- _WHAT NEEDS TO BE DONE_
In the entries below, find each line with the word "that" and return it.

- _SUPPLIED RECORDS_
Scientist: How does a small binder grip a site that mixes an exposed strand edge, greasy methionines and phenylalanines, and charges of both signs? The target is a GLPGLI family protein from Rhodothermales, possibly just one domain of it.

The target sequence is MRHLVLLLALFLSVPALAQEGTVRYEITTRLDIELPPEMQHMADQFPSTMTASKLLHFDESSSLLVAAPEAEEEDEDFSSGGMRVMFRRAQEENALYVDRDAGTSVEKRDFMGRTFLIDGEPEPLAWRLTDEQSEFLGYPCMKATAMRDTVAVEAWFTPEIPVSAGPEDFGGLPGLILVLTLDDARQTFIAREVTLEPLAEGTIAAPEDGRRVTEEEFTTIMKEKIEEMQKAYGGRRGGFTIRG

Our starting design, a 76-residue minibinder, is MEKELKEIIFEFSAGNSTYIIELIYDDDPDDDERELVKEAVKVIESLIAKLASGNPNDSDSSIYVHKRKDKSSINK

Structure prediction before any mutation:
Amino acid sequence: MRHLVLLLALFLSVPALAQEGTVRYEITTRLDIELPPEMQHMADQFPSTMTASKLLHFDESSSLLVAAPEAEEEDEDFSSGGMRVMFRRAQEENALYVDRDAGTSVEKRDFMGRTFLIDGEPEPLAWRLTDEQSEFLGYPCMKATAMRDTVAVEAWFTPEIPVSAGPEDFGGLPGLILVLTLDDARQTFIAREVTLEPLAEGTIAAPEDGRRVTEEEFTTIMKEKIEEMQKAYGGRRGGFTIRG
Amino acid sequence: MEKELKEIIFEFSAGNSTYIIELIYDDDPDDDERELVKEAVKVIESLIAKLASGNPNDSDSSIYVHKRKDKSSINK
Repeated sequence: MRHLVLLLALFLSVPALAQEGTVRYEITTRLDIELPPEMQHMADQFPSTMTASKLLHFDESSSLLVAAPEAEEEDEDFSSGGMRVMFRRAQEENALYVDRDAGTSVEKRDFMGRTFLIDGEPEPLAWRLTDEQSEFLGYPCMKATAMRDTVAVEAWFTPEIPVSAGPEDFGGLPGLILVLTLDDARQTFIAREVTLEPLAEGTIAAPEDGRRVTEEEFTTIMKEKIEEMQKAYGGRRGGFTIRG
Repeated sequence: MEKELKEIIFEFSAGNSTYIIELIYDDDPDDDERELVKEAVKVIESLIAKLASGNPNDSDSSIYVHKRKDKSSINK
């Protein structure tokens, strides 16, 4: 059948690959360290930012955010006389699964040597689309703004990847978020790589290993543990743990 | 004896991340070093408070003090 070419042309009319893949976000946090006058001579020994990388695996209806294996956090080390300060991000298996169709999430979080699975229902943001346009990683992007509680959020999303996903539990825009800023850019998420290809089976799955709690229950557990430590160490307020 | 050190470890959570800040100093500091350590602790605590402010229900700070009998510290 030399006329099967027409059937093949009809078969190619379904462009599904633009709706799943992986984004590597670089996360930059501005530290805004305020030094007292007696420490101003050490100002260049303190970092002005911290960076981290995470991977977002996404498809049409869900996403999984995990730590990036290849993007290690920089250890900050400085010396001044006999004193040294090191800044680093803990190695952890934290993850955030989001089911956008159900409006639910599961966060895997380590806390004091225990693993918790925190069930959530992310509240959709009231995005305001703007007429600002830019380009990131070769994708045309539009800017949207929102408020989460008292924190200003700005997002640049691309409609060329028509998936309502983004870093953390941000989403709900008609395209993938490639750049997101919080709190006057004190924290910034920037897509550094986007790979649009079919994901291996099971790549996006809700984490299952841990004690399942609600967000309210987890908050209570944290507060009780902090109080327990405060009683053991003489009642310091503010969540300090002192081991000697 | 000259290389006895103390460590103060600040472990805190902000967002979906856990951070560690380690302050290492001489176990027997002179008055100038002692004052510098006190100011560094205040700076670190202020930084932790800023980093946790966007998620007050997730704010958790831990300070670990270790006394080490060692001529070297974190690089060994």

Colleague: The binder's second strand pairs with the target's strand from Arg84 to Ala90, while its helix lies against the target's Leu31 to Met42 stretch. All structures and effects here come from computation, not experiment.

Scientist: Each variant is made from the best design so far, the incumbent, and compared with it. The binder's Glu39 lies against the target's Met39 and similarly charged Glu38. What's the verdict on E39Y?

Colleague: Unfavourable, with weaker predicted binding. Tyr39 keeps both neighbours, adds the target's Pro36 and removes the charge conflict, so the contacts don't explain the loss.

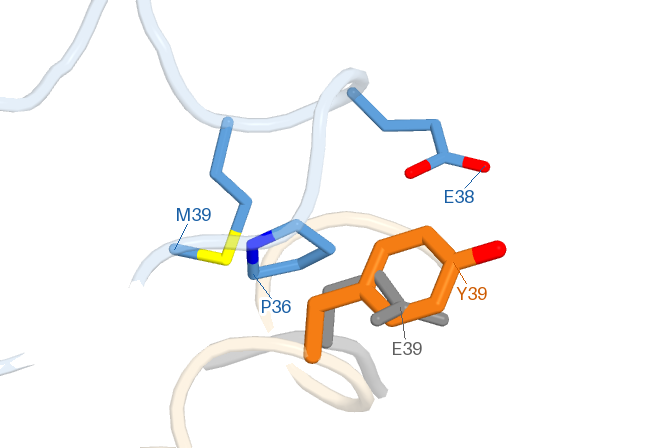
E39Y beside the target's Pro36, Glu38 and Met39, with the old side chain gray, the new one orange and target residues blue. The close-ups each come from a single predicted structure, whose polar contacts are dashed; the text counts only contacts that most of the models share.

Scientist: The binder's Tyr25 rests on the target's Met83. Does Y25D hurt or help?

- _OUTPUT OF THE EXERCISE_
Scientist: How does a small binder grip a site that mixes an exposed strand edge, greasy methionines and phenylalanines, and charges of both signs? The target is a GLPGLI family protein from Rhodothermales, possibly just one domain of it.
E39Y beside the target's Pro36, Glu38 and Met39, with the old side chain gray, the new one orange and target residues blue. The close-ups each come from a single predicted structure, whose polar contacts are dashed; the text counts only contacts that most of the models share.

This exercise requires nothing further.